Exercise aim - Transcribe all of the records exactly, leaving every line as it is.

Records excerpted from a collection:
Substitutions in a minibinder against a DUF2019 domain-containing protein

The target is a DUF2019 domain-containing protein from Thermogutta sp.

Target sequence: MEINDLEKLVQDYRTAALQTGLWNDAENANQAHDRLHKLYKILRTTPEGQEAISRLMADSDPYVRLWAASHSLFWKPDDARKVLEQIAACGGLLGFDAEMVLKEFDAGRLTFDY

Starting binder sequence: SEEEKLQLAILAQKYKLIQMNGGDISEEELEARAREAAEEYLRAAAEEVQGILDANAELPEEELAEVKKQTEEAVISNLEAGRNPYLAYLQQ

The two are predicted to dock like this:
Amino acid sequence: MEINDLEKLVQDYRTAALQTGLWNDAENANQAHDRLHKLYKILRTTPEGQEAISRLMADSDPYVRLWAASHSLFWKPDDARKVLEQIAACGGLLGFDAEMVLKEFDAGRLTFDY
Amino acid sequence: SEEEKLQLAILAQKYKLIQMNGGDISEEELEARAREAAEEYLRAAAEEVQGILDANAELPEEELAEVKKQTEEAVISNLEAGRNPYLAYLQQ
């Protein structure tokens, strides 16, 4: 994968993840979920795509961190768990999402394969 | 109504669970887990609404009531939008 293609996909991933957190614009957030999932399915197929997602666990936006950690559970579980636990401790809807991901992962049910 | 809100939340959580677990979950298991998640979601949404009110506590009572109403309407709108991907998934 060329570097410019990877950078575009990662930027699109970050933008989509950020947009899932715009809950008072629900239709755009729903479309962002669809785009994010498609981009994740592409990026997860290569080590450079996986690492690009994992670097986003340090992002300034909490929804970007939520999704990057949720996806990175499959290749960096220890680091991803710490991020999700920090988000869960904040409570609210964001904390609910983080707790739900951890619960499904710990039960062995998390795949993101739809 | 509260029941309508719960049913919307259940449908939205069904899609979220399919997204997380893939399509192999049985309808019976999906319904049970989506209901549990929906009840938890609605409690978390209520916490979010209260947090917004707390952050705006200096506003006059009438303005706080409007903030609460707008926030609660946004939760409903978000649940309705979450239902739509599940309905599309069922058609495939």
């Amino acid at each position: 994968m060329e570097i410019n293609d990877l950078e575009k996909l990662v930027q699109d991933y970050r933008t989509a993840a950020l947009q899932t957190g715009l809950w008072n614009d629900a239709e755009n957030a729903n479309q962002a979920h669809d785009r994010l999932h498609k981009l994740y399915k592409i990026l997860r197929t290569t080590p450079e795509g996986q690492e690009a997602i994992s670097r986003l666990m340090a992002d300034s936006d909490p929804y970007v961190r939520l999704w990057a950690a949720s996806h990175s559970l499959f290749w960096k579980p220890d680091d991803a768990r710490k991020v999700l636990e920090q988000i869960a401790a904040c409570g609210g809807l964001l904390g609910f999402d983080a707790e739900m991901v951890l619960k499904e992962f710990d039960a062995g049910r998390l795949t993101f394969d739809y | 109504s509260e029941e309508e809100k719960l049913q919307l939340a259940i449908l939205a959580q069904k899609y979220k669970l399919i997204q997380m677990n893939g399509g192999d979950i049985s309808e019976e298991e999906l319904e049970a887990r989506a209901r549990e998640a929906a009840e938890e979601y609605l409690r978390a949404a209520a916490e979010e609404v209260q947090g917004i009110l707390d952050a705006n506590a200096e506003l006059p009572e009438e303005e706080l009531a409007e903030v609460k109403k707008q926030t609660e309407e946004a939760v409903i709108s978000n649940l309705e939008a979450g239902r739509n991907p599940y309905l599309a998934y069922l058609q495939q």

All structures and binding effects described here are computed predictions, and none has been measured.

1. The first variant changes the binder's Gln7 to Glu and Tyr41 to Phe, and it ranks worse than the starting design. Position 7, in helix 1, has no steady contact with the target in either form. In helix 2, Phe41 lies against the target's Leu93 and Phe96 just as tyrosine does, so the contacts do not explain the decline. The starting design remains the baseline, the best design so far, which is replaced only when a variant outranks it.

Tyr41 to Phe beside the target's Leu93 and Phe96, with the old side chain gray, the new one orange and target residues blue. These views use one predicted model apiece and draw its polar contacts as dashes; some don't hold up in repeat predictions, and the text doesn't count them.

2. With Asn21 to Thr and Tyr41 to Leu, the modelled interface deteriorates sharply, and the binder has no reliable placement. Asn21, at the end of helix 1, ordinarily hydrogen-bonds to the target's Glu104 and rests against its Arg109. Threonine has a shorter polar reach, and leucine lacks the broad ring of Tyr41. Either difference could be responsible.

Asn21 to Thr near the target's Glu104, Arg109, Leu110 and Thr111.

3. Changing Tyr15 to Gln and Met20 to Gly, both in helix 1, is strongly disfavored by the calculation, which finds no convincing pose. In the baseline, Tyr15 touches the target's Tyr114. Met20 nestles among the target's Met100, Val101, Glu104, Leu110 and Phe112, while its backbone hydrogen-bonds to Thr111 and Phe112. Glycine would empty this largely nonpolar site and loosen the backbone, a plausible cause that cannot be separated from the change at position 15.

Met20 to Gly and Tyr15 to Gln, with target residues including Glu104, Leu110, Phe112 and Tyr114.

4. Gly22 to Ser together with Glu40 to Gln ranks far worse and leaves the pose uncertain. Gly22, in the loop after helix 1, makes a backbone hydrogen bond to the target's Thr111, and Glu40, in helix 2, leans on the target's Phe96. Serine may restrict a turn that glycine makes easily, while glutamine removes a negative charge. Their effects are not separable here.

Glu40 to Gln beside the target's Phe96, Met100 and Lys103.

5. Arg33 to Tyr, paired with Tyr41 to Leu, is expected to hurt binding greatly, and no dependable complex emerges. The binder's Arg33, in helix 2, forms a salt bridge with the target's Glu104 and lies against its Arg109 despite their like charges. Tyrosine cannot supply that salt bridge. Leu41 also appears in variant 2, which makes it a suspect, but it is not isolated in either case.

Exercise result -
Substitutions in a minibinder against a DUF2019 domain-containing protein

The target is a DUF2019 domain-containing protein from Thermogutta sp.

Target sequence: MEINDLEKLVQDYRTAALQTGLWNDAENANQAHDRLHKLYKILRTTPEGQEAISRLMADSDPYVRLWAASHSLFWKPDDARKVLEQIAACGGLLGFDAEMVLKEFDAGRLTFDY

Starting binder sequence: SEEEKLQLAILAQKYKLIQMNGGDISEEELEARAREAAEEYLRAAAEEVQGILDANAELPEEELAEVKKQTEEAVISNLEAGRNPYLAYLQQ

The two are predicted to dock like this:
Amino acid sequence: MEINDLEKLVQDYRTAALQTGLWNDAENANQAHDRLHKLYKILRTTPEGQEAISRLMADSDPYVRLWAASHSLFWKPDDARKVLEQIAACGGLLGFDAEMVLKEFDAGRLTFDY
Amino acid sequence: SEEEKLQLAILAQKYKLIQMNGGDISEEELEARAREAAEEYLRAAAEEVQGILDANAELPEEELAEVKKQTEEAVISNLEAGRNPYLAYLQQ
């Protein structure tokens, strides 16, 4: 994968993840979920795509961190768990999402394969 | 109504669970887990609404009531939008 293609996909991933957190614009957030999932399915197929997602666990936006950690559970579980636990401790809807991901992962049910 | 809100939340959580677990979950298991998640979601949404009110506590009572109403309407709108991907998934 060329570097410019990877950078575009990662930027699109970050933008989509950020947009899932715009809950008072629900239709755009729903479309962002669809785009994010498609981009994740592409990026997860290569080590450079996986690492690009994992670097986003340090992002300034909490929804970007939520999704990057949720996806990175499959290749960096220890680091991803710490991020999700920090988000869960904040409570609210964001904390609910983080707790739900951890619960499904710990039960062995998390795949993101739809 | 509260029941309508719960049913919307259940449908939205069904899609979220399919997204997380893939399509192999049985309808019976999906319904049970989506209901549990929906009840938890609605409690978390209520916490979010209260947090917004707390952050705006200096506003006059009438303005706080409007903030609460707008926030609660946004939760409903978000649940309705979450239902739509599940309905599309069922058609495939």
């Amino acid at each position: 994968m060329e570097i410019n293609d990877l950078e575009k996909l990662v930027q699109d991933y970050r933008t989509a993840a950020l947009q899932t957190g715009l809950w008072n614009d629900a239709e755009n957030a729903n479309q962002a979920h669809d785009r994010l999932h498609k981009l994740y399915k592409i990026l997860r197929t290569t080590p450079e795509g996986q690492e690009a997602i994992s670097r986003l666990m340090a992002d300034s936006d909490p929804y970007v961190r939520l999704w990057a950690a949720s996806h990175s559970l499959f290749w960096k579980p220890d680091d991803a768990r710490k991020v999700l636990e920090q988000i869960a401790a904040c409570g609210g809807l964001l904390g609910f999402d983080a707790e739900m991901v951890l619960k499904e992962f710990d039960a062995g049910r998390l795949t993101f394969d739809y | 109504s509260e029941e309508e809100k719960l049913q919307l939340a259940i449908l939205a959580q069904k899609y979220k669970l399919i997204q997380m677990n893939g399509g192999d979950i049985s309808e019976e298991e999906l319904e049970a887990r989506a209901r549990e998640a929906a009840e938890e979601y609605l409690r978390a949404a209520a916490e979010e609404v209260q947090g917004i009110l707390d952050a705006n506590a200096e506003l006059p009572e009438e303005e706080l009531a409007e903030v609460k109403k707008q926030t609660e309407e946004a939760v409903i709108s978000n649940l309705e939008a979450g239902r739509n991907p599940y309905l599309a998934y069922l058609q495939q």

All structures and binding effects described here are computed predictions, and none has been measured.

1. The first variant changes the binder's Gln7 to Glu and Tyr41 to Phe, and it ranks worse than the starting design. Position 7, in helix 1, has no steady contact with the target in either form. In helix 2, Phe41 lies against the target's Leu93 and Phe96 just as tyrosine does, so the contacts do not explain the decline. The starting design remains the baseline, the best design so far, which is replaced only when a variant outranks it.

Tyr41 to Phe beside the target's Leu93 and Phe96, with the old side chain gray, the new one orange and target residues blue. These views use one predicted model apiece and draw its polar contacts as dashes; some don't hold up in repeat predictions, and the text doesn't count them.

2. With Asn21 to Thr and Tyr41 to Leu, the modelled interface deteriorates sharply, and the binder has no reliable placement. Asn21, at the end of helix 1, ordinarily hydrogen-bonds to the target's Glu104 and rests against its Arg109. Threonine has a shorter polar reach, and leucine lacks the broad ring of Tyr41. Either difference could be responsible.

Asn21 to Thr near the target's Glu104, Arg109, Leu110 and Thr111.

3. Changing Tyr15 to Gln and Met20 to Gly, both in helix 1, is strongly disfavored by the calculation, which finds no convincing pose. In the baseline, Tyr15 touches the target's Tyr114. Met20 nestles among the target's Met100, Val101, Glu104, Leu110 and Phe112, while its backbone hydrogen-bonds to Thr111 and Phe112. Glycine would empty this largely nonpolar site and loosen the backbone, a plausible cause that cannot be separated from the change at position 15.

Met20 to Gly and Tyr15 to Gln, with target residues including Glu104, Leu110, Phe112 and Tyr114.

4. Gly22 to Ser together with Glu40 to Gln ranks far worse and leaves the pose uncertain. Gly22, in the loop after helix 1, makes a backbone hydrogen bond to the target's Thr111, and Glu40, in helix 2, leans on the target's Phe96. Serine may restrict a turn that glycine makes easily, while glutamine removes a negative charge. Their effects are not separable here.

Glu40 to Gln beside the target's Phe96, Met100 and Lys103.

5. Arg33 to Tyr, paired with Tyr41 to Leu, is expected to hurt binding greatly, and no dependable complex emerges. The binder's Arg33, in helix 2, forms a salt bridge with the target's Glu104 and lies against its Arg109 despite their like charges. Tyrosine cannot supply that salt bridge. Leu41 also appears in variant 2, which makes it a suspect, but it is not isolated in either case.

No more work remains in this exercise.